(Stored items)
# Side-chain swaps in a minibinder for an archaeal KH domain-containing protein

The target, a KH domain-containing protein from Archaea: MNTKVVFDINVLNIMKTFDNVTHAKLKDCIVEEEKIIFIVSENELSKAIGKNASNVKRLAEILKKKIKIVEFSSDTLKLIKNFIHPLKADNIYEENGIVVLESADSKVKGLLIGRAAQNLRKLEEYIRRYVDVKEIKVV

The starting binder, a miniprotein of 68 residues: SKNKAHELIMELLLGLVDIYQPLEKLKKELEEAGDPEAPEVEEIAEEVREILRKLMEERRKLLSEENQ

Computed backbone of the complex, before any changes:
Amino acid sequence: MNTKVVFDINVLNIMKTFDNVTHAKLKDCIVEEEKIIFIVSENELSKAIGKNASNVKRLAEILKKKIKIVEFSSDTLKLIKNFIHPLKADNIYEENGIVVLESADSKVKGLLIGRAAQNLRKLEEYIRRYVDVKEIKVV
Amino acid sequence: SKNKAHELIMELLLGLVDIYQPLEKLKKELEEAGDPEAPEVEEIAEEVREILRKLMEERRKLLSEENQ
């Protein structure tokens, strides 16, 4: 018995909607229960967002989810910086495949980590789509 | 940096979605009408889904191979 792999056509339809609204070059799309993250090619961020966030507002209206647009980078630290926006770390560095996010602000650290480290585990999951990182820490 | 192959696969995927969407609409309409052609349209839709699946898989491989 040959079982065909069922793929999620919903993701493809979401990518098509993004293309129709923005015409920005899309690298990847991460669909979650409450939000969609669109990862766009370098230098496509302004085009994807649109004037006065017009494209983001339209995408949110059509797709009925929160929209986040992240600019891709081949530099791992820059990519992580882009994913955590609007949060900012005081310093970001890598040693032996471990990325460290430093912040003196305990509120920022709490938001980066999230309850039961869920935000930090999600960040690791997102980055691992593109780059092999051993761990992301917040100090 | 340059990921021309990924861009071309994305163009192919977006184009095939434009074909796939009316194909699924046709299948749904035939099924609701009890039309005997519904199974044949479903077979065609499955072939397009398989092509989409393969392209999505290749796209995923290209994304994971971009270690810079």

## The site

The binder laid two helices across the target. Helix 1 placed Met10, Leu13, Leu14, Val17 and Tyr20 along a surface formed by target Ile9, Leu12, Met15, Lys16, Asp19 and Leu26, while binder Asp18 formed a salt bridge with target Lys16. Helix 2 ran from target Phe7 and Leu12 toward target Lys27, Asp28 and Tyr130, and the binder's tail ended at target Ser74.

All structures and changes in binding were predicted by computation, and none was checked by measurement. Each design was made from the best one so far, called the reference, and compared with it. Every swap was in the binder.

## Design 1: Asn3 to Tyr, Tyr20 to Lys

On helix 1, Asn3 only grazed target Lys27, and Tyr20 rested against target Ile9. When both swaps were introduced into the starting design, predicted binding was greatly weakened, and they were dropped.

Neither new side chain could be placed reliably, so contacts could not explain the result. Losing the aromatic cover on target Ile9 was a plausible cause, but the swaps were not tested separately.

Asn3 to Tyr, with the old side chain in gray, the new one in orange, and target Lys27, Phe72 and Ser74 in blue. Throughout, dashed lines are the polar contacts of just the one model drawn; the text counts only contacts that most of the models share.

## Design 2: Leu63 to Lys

**WHAT TO WORK ON**
Using the records above, copy word for word the line with "All structures and", the line with "## Design 1: Asn3 to Tyr, Tyr20 to Lys", and every line between them.

**REPLY TO THE TASK**
All structures and changes in binding were predicted by computation, and none was checked by measurement. Each design was made from the best one so far, called the reference, and compared with it. Every swap was in the binder.

## Design 1: Asn3 to Tyr, Tyr20 to Lys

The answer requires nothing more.